> Directions for this task: Transcribe the records that follow. Keep every word exactly, and drop the pictures.

> Information:
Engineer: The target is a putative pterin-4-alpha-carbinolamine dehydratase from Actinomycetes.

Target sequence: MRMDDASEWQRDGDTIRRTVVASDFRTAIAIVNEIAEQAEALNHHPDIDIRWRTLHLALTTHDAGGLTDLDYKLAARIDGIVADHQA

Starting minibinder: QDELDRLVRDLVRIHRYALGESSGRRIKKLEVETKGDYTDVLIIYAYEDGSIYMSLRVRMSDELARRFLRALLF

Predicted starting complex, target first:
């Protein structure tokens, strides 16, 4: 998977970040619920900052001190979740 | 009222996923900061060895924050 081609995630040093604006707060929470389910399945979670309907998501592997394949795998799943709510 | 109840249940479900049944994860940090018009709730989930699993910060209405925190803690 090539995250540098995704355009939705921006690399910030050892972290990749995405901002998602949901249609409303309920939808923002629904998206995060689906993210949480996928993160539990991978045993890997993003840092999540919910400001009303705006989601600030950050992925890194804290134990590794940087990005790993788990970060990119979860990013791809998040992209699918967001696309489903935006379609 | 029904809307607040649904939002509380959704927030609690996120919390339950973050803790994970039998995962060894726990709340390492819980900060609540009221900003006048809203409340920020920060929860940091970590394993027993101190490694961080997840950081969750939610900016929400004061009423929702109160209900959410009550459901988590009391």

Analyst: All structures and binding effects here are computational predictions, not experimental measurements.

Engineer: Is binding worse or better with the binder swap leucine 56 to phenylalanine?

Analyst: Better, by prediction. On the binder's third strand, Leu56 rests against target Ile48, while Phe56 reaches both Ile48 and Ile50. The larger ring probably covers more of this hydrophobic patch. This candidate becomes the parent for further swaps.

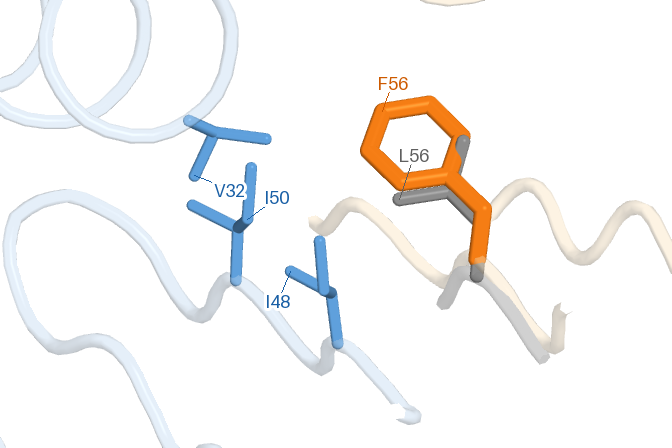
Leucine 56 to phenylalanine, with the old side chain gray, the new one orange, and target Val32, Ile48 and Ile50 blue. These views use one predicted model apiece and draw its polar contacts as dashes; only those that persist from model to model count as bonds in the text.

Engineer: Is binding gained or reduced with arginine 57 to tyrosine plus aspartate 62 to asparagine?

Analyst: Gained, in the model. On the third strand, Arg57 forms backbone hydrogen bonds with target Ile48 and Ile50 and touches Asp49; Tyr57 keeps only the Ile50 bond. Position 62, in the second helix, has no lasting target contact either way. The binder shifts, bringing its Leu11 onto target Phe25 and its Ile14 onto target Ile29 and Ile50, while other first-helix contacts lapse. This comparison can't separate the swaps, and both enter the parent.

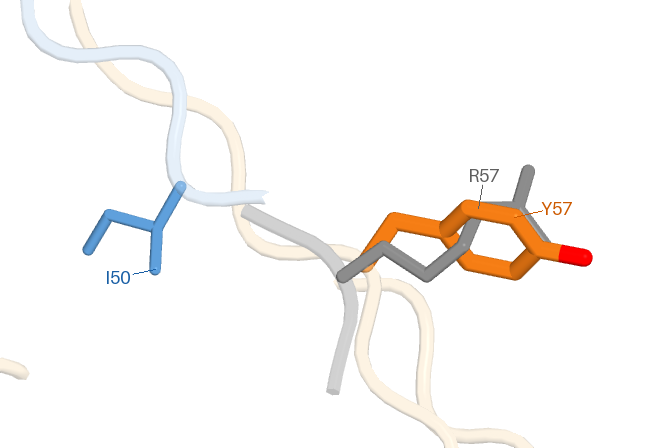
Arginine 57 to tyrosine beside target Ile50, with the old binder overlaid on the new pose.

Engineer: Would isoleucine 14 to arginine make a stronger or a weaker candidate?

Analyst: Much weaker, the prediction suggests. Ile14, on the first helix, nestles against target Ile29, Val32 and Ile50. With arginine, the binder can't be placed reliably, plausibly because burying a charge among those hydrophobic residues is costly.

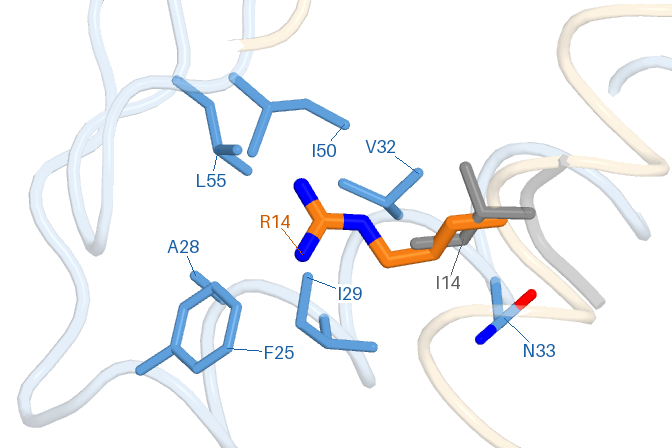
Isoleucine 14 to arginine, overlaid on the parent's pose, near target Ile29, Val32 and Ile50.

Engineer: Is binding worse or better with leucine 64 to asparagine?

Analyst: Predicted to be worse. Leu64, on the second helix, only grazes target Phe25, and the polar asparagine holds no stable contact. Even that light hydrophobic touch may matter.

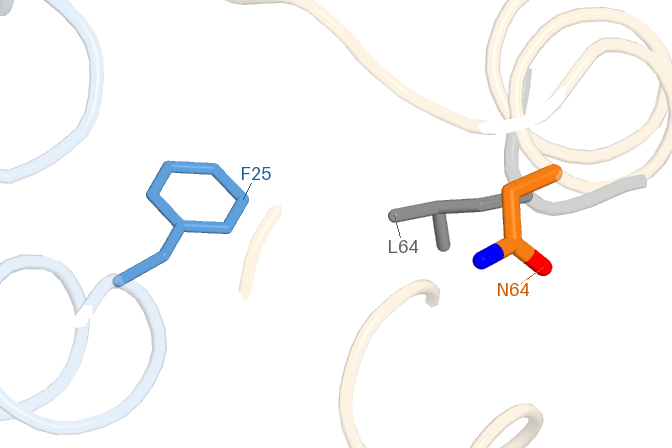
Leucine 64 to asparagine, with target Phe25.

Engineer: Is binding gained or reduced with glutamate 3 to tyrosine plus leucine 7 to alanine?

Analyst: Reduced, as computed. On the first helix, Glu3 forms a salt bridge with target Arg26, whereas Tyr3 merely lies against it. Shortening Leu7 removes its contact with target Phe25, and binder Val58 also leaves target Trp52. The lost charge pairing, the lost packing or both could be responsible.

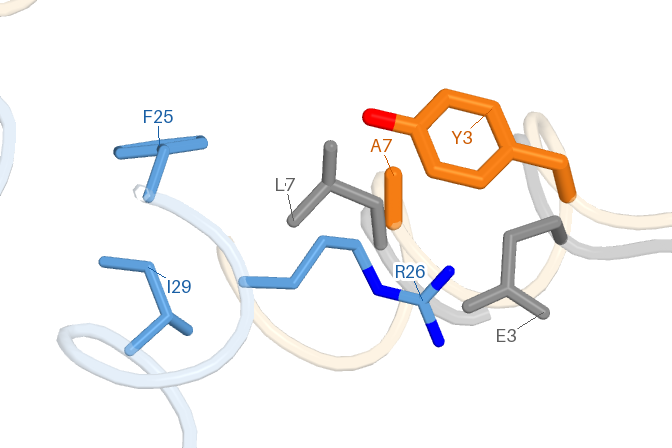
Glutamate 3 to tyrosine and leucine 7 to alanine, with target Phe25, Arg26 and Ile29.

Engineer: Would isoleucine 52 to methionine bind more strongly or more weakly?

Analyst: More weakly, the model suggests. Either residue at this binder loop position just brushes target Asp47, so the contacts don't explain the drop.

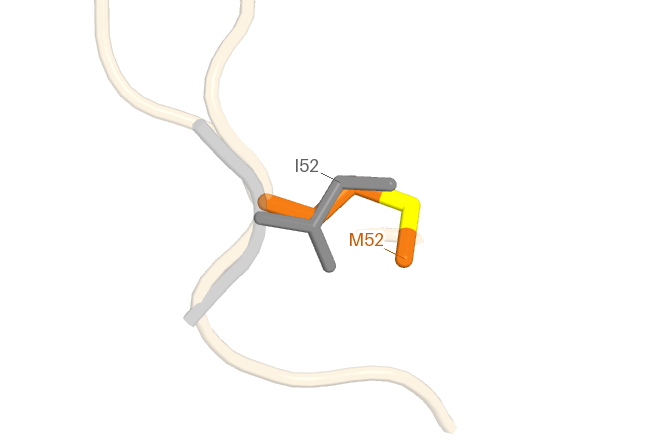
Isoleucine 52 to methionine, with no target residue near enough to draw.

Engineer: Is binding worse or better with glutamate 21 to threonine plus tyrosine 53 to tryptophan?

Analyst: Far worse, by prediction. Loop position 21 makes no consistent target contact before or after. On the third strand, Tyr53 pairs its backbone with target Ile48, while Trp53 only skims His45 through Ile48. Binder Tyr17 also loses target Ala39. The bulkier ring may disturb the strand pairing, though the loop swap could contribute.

> Result of the exercise:
Engineer: The target is a putative pterin-4-alpha-carbinolamine dehydratase from Actinomycetes.

Target sequence: MRMDDASEWQRDGDTIRRTVVASDFRTAIAIVNEIAEQAEALNHHPDIDIRWRTLHLALTTHDAGGLTDLDYKLAARIDGIVADHQA

Starting minibinder: QDELDRLVRDLVRIHRYALGESSGRRIKKLEVETKGDYTDVLIIYAYEDGSIYMSLRVRMSDELARRFLRALLF

Predicted starting complex, target first:
């Protein structure tokens, strides 16, 4: 998977970040619920900052001190979740 | 009222996923900061060895924050 081609995630040093604006707060929470389910399945979670309907998501592997394949795998799943709510 | 109840249940479900049944994860940090018009709730989930699993910060209405925190803690 090539995250540098995704355009939705921006690399910030050892972290990749995405901002998602949901249609409303309920939808923002629904998206995060689906993210949480996928993160539990991978045993890997993003840092999540919910400001009303705006989601600030950050992925890194804290134990590794940087990005790993788990970060990119979860990013791809998040992209699918967001696309489903935006379609 | 029904809307607040649904939002509380959704927030609690996120919390339950973050803790994970039998995962060894726990709340390492819980900060609540009221900003006048809203409340920020920060929860940091970590394993027993101190490694961080997840950081969750939610900016929400004061009423929702109160209900959410009550459901988590009391």

Analyst: All structures and binding effects here are computational predictions, not experimental measurements.

Engineer: Is binding worse or better with the binder swap leucine 56 to phenylalanine?

Analyst: Better, by prediction. On the binder's third strand, Leu56 rests against target Ile48, while Phe56 reaches both Ile48 and Ile50. The larger ring probably covers more of this hydrophobic patch. This candidate becomes the parent for further swaps.

Leucine 56 to phenylalanine, with the old side chain gray, the new one orange, and target Val32, Ile48 and Ile50 blue. These views use one predicted model apiece and draw its polar contacts as dashes; only those that persist from model to model count as bonds in the text.

Engineer: Is binding gained or reduced with arginine 57 to tyrosine plus aspartate 62 to asparagine?

Analyst: Gained, in the model. On the third strand, Arg57 forms backbone hydrogen bonds with target Ile48 and Ile50 and touches Asp49; Tyr57 keeps only the Ile50 bond. Position 62, in the second helix, has no lasting target contact either way. The binder shifts, bringing its Leu11 onto target Phe25 and its Ile14 onto target Ile29 and Ile50, while other first-helix contacts lapse. This comparison can't separate the swaps, and both enter the parent.

Arginine 57 to tyrosine beside target Ile50, with the old binder overlaid on the new pose.

Engineer: Would isoleucine 14 to arginine make a stronger or a weaker candidate?

Analyst: Much weaker, the prediction suggests. Ile14, on the first helix, nestles against target Ile29, Val32 and Ile50. With arginine, the binder can't be placed reliably, plausibly because burying a charge among those hydrophobic residues is costly.

Isoleucine 14 to arginine, overlaid on the parent's pose, near target Ile29, Val32 and Ile50.

Engineer: Is binding worse or better with leucine 64 to asparagine?

Analyst: Predicted to be worse. Leu64, on the second helix, only grazes target Phe25, and the polar asparagine holds no stable contact. Even that light hydrophobic touch may matter.

Leucine 64 to asparagine, with target Phe25.

Engineer: Is binding gained or reduced with glutamate 3 to tyrosine plus leucine 7 to alanine?

Analyst: Reduced, as computed. On the first helix, Glu3 forms a salt bridge with target Arg26, whereas Tyr3 merely lies against it. Shortening Leu7 removes its contact with target Phe25, and binder Val58 also leaves target Trp52. The lost charge pairing, the lost packing or both could be responsible.

Glutamate 3 to tyrosine and leucine 7 to alanine, with target Phe25, Arg26 and Ile29.

Engineer: Would isoleucine 52 to methionine bind more strongly or more weakly?

Analyst: More weakly, the model suggests. Either residue at this binder loop position just brushes target Asp47, so the contacts don't explain the drop.

Isoleucine 52 to methionine, with no target residue near enough to draw.

Engineer: Is binding worse or better with glutamate 21 to threonine plus tyrosine 53 to tryptophan?

Analyst: Far worse, by prediction. Loop position 21 makes no consistent target contact before or after. On the third strand, Tyr53 pairs its backbone with target Ile48, while Trp53 only skims His45 through Ile48. Binder Tyr17 also loses target Ala39. The bulkier ring may disturb the strand pairing, though the loop swap could contribute.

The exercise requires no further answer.